INPUT DATA
^^^^^^^^
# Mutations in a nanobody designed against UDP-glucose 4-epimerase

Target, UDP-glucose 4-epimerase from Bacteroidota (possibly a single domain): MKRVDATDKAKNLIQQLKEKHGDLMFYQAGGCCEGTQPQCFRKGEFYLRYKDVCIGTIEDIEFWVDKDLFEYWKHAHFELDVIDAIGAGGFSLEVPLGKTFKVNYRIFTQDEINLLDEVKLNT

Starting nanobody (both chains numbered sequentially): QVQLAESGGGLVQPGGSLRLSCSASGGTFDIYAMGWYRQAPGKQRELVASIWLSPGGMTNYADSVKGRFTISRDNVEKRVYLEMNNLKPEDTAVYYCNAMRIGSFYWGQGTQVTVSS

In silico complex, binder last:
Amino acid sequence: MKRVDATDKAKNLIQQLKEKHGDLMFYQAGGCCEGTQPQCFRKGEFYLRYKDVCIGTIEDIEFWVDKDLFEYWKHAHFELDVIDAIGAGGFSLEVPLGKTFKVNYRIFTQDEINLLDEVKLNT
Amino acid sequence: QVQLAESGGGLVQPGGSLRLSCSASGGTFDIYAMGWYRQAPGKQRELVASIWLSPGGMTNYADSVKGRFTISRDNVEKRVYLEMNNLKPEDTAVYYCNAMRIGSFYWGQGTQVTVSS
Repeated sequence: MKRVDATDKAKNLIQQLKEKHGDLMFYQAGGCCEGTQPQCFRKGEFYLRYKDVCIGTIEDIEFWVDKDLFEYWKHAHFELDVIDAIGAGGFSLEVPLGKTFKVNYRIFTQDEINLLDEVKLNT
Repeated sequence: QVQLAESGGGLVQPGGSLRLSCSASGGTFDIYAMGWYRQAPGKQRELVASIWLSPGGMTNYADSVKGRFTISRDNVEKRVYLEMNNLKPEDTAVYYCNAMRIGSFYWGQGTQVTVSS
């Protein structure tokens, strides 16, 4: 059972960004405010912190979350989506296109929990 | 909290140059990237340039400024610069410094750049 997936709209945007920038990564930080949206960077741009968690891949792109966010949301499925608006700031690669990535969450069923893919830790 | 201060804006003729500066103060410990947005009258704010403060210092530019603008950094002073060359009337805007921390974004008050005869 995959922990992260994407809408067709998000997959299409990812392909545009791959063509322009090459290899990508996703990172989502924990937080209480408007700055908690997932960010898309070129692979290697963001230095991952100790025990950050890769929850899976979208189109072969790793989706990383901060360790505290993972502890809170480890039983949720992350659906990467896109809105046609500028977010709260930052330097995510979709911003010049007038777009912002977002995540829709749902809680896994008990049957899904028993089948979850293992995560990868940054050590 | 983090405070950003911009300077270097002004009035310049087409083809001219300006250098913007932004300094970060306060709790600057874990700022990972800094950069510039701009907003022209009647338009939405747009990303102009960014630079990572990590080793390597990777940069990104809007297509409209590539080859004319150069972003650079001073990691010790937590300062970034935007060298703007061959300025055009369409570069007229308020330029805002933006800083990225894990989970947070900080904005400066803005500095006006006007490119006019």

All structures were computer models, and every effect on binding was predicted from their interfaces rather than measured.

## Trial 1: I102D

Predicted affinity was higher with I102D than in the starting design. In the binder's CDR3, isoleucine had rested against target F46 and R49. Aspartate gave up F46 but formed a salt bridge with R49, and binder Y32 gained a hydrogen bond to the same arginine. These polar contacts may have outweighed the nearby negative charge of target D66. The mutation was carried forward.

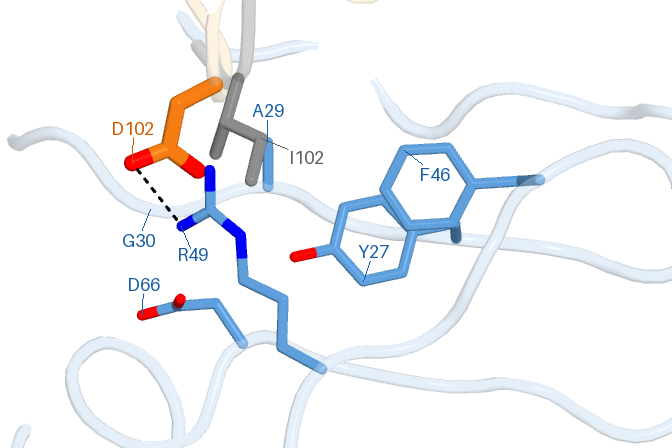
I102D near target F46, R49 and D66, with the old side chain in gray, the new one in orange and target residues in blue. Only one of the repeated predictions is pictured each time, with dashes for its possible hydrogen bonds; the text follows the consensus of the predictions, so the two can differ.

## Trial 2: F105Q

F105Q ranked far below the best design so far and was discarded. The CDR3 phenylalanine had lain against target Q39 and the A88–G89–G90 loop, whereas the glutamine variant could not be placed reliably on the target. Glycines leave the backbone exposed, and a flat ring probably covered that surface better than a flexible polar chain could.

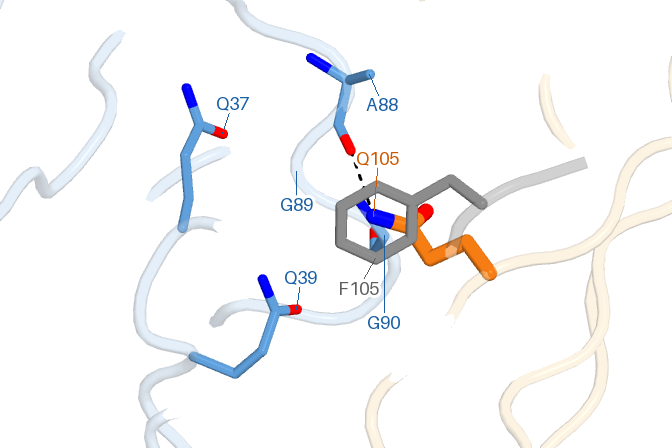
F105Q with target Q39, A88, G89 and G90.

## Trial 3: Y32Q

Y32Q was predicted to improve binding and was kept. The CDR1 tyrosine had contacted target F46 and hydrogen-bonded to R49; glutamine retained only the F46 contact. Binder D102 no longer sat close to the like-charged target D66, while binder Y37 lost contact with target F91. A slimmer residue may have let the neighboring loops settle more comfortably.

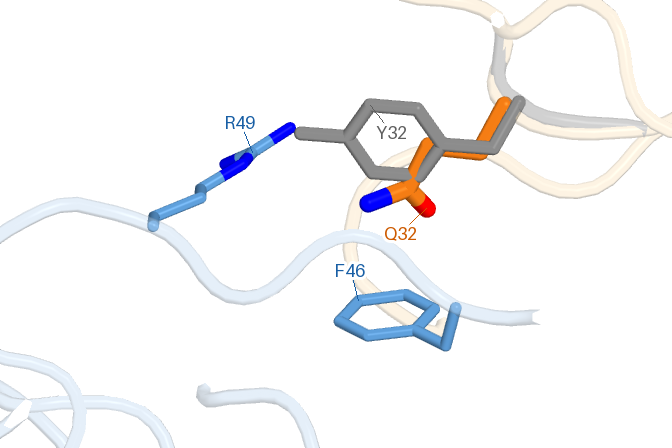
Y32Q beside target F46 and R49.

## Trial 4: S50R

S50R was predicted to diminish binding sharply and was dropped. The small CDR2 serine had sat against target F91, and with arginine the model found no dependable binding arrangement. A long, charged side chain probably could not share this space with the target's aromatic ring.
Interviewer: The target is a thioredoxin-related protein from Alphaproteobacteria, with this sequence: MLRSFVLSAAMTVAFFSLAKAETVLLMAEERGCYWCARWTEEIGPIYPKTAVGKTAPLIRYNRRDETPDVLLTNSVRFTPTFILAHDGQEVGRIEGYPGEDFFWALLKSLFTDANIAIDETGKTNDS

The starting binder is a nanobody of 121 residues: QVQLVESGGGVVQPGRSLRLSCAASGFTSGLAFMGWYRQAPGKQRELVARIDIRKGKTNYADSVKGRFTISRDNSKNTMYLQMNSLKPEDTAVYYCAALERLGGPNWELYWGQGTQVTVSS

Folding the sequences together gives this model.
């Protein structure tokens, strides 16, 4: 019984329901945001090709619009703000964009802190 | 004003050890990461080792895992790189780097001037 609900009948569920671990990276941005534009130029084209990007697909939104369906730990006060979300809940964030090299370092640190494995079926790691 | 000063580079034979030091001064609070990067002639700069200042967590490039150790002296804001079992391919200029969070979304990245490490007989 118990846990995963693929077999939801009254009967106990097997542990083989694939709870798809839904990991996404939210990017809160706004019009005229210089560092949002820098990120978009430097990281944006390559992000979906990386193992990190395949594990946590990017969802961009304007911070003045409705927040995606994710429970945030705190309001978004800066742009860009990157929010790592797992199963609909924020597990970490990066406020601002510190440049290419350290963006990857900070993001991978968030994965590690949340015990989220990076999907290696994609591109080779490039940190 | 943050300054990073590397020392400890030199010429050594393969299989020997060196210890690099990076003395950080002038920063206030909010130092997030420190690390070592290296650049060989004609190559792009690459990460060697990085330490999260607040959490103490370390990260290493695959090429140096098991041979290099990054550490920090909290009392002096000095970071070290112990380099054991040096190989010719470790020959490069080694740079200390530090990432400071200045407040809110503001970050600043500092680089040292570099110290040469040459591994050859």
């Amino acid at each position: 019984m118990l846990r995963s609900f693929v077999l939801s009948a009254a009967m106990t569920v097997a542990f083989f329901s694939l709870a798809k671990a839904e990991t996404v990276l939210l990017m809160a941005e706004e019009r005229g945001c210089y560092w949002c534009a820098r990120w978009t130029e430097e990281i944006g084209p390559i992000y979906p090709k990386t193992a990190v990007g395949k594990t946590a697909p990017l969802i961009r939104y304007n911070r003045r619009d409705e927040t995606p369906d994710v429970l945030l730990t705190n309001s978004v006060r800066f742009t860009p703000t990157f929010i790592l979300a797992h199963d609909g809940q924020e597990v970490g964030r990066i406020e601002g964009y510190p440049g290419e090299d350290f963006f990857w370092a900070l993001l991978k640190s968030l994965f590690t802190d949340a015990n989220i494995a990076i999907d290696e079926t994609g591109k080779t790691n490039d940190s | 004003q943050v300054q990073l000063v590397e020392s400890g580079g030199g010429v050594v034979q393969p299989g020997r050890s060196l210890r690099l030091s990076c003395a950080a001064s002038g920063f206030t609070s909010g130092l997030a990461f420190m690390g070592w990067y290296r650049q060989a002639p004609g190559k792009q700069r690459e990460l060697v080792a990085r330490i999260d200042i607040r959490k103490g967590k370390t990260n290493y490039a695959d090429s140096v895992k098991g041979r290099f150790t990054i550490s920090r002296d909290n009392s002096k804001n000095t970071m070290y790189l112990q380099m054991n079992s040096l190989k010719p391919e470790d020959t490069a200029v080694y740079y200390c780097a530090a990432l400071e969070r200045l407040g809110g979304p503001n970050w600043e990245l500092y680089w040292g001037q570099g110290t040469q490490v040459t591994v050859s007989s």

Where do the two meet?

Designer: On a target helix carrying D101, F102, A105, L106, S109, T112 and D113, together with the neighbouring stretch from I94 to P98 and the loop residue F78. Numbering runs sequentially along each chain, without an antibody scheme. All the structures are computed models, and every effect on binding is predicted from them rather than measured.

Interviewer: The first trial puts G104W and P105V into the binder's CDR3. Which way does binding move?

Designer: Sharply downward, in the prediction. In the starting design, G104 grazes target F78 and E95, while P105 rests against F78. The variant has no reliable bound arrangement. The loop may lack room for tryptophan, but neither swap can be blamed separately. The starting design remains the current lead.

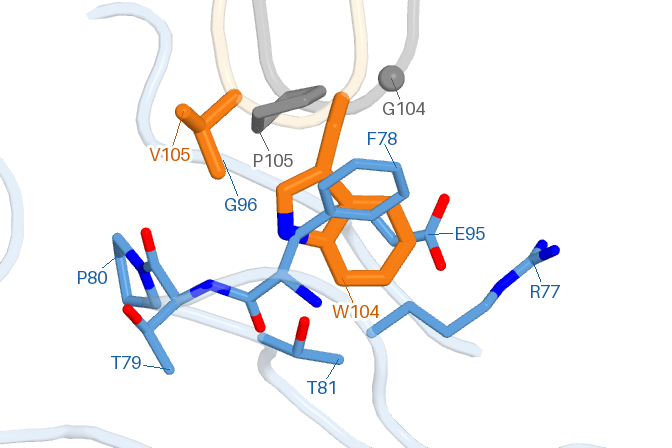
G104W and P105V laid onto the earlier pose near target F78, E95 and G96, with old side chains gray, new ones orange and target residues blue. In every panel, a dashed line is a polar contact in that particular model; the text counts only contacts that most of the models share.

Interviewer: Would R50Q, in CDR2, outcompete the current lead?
^^^^^^^^
From the entries above, write out only the lines starting at the line that holds "I102D near target" and ending at the line that holds "## Trial 2: F105Q", keeping both and matching them exactly.

I102D near target F46, R49 and D66, with the old side chain in gray, the new one in orange and target residues in blue. Only one of the repeated predictions is pictured each time, with dashes for its possible hydrogen bonds; the text follows the consensus of the predictions, so the two can differ.

## Trial 2: F105Q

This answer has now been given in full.